Find all lines below containing the string "more" and return them.

==================================================

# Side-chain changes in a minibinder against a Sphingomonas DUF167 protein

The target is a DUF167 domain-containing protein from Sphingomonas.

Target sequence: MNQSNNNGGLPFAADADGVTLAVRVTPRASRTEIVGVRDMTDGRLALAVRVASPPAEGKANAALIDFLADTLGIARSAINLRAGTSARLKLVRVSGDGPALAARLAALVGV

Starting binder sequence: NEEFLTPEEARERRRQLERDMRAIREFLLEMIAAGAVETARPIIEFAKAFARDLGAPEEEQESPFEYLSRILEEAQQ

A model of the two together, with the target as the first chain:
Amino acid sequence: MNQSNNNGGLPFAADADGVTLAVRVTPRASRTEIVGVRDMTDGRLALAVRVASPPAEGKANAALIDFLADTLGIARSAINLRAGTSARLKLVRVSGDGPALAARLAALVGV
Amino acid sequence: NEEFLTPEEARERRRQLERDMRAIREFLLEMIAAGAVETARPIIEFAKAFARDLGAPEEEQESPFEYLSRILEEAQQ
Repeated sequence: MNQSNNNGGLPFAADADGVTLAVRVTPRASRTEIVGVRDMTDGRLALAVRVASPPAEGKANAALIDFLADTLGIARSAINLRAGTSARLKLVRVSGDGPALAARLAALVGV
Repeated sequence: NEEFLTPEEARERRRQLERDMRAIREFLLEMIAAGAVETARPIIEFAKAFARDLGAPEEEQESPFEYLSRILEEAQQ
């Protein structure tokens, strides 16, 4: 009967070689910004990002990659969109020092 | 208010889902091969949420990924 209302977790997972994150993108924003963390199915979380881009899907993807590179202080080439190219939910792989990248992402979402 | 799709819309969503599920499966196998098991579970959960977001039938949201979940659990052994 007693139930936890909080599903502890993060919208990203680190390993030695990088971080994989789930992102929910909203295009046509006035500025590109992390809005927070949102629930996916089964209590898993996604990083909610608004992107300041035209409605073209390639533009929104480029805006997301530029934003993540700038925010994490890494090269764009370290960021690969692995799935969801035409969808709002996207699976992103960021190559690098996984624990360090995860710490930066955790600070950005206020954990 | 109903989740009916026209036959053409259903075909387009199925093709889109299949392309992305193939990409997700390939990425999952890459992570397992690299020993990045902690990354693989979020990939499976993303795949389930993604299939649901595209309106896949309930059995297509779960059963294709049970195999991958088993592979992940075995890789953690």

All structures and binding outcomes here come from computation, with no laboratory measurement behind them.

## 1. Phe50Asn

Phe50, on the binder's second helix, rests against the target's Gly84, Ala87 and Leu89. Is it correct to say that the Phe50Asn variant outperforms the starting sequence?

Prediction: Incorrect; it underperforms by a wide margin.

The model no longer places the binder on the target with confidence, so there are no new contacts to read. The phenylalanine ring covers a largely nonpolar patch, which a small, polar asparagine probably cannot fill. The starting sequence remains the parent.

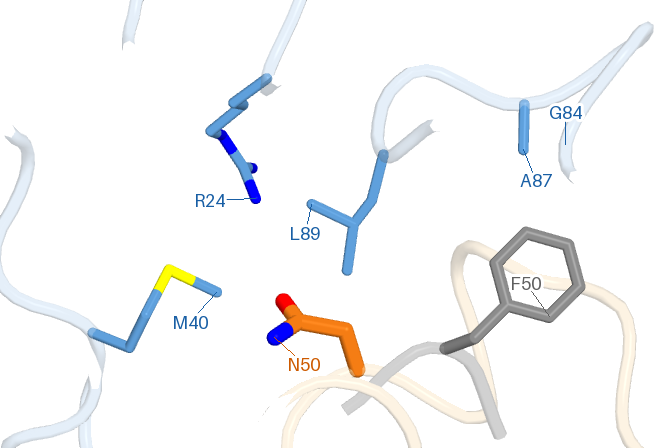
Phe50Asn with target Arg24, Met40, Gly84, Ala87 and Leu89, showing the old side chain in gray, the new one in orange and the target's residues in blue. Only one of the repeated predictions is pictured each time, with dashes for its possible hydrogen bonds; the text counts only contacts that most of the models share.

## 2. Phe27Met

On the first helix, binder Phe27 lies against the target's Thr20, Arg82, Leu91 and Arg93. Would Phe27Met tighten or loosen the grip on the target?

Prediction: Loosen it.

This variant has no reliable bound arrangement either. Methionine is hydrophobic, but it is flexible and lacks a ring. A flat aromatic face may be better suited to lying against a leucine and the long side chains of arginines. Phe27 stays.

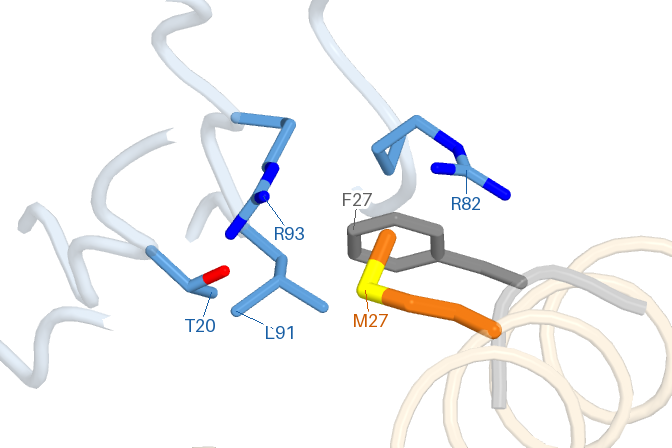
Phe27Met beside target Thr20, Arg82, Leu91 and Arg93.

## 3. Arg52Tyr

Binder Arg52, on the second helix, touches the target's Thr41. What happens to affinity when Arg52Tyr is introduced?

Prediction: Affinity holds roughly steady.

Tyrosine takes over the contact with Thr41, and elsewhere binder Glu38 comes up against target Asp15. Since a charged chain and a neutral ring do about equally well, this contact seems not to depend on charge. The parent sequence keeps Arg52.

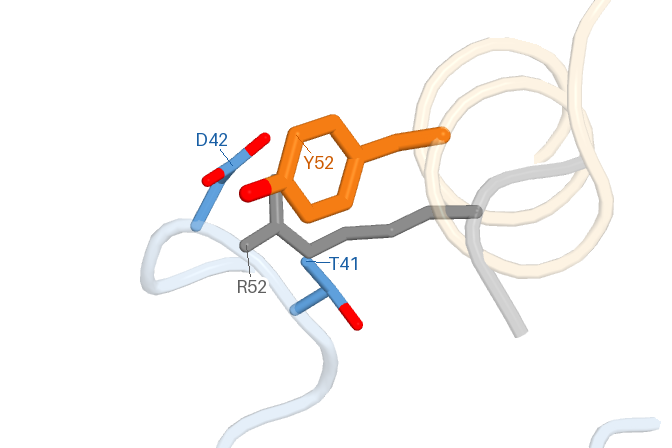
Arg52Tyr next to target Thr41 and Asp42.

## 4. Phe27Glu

==================================================

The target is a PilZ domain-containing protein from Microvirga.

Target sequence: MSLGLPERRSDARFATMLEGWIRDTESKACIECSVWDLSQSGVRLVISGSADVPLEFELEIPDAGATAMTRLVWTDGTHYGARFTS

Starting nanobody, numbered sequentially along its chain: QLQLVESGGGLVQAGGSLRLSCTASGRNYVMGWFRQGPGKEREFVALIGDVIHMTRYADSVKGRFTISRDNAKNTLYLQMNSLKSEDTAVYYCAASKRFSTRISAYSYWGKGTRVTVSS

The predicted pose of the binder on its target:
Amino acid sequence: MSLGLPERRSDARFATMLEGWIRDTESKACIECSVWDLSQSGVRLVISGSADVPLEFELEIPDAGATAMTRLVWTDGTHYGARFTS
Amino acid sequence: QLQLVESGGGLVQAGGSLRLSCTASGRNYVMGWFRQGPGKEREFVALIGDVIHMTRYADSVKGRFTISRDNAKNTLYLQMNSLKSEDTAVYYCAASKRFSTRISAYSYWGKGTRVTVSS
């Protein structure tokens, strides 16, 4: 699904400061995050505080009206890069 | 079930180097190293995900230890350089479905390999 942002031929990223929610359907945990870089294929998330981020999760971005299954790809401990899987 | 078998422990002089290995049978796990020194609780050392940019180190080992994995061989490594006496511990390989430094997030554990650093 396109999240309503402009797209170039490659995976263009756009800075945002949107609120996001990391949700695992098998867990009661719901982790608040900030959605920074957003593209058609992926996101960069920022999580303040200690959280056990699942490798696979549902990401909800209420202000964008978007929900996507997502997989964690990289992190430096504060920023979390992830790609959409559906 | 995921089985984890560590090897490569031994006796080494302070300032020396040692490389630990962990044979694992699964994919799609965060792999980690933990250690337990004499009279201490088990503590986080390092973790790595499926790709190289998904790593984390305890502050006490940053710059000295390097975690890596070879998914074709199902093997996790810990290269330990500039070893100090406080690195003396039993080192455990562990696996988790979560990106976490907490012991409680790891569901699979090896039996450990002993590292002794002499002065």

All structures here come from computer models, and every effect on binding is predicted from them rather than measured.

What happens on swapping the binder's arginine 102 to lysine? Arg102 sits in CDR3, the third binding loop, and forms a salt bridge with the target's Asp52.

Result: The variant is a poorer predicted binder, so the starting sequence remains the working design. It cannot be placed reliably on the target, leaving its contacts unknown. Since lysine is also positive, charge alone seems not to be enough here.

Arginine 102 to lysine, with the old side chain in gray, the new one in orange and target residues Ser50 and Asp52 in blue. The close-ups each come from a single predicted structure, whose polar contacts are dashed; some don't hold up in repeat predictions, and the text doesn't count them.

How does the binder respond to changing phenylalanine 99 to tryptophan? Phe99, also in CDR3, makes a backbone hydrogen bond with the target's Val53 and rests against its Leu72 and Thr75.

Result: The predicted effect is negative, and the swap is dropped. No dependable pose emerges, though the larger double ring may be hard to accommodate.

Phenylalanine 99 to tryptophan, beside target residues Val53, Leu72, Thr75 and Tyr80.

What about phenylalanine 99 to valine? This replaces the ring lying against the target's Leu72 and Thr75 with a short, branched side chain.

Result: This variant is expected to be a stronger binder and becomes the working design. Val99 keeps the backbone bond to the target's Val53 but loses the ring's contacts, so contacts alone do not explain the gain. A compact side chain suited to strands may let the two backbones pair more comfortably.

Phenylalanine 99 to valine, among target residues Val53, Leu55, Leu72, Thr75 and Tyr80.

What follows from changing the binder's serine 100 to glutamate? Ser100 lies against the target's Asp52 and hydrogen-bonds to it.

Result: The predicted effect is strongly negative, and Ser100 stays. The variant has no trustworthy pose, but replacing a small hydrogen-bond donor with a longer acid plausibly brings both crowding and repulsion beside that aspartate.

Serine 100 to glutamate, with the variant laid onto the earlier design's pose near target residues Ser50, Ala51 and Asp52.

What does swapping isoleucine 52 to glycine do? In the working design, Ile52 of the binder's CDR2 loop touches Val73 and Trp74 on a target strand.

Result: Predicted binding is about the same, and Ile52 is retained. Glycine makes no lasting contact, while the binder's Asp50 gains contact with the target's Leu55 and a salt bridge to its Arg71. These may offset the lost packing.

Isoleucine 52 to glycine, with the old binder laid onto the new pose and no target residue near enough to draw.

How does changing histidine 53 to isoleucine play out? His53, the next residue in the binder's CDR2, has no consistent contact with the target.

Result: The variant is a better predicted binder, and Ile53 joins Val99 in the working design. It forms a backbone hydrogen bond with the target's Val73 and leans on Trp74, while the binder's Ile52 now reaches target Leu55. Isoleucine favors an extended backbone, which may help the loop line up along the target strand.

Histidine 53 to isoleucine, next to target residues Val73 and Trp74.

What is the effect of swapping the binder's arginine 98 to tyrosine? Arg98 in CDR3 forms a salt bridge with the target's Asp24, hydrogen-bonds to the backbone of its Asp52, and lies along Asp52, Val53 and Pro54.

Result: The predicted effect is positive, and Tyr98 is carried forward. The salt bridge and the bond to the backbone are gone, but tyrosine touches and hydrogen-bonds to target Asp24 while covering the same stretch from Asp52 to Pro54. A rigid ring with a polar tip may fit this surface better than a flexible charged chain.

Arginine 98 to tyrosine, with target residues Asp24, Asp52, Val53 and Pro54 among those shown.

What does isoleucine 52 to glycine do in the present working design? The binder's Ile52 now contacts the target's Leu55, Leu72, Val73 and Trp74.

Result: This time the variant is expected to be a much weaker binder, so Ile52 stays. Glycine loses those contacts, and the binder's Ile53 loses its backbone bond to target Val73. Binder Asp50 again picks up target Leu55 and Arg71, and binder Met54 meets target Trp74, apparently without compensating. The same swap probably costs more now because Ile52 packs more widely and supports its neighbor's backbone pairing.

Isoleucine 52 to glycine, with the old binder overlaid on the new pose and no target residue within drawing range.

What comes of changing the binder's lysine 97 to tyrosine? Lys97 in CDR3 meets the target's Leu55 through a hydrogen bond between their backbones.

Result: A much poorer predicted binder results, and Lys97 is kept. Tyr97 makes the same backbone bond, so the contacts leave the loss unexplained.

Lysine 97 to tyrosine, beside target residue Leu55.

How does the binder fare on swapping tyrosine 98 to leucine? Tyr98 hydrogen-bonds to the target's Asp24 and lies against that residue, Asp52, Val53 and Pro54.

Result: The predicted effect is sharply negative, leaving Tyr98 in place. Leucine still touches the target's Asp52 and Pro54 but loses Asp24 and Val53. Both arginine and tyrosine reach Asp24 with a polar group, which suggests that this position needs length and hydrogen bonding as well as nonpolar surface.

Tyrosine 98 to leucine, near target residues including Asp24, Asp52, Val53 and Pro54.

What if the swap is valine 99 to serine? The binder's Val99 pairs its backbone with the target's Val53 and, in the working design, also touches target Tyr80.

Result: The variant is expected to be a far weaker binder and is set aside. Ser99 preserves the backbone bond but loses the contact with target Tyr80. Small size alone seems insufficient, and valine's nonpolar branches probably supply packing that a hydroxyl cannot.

==================================================

Your solution:
Result: This variant is expected to be a stronger binder and becomes the working design. Val99 keeps the backbone bond to the target's Val53 but loses the ring's contacts, so contacts alone do not explain the gain. A compact side chain suited to strands may let the two backbones pair more comfortably.
Result: This time the variant is expected to be a much weaker binder, so Ile52 stays. Glycine loses those contacts, and the binder's Ile53 loses its backbone bond to target Val73. Binder Asp50 again picks up target Leu55 and Arg71, and binder Met54 meets target Trp74, apparently without compensating. The same swap probably costs more now because Ile52 packs more widely and supports its neighbor's backbone pairing.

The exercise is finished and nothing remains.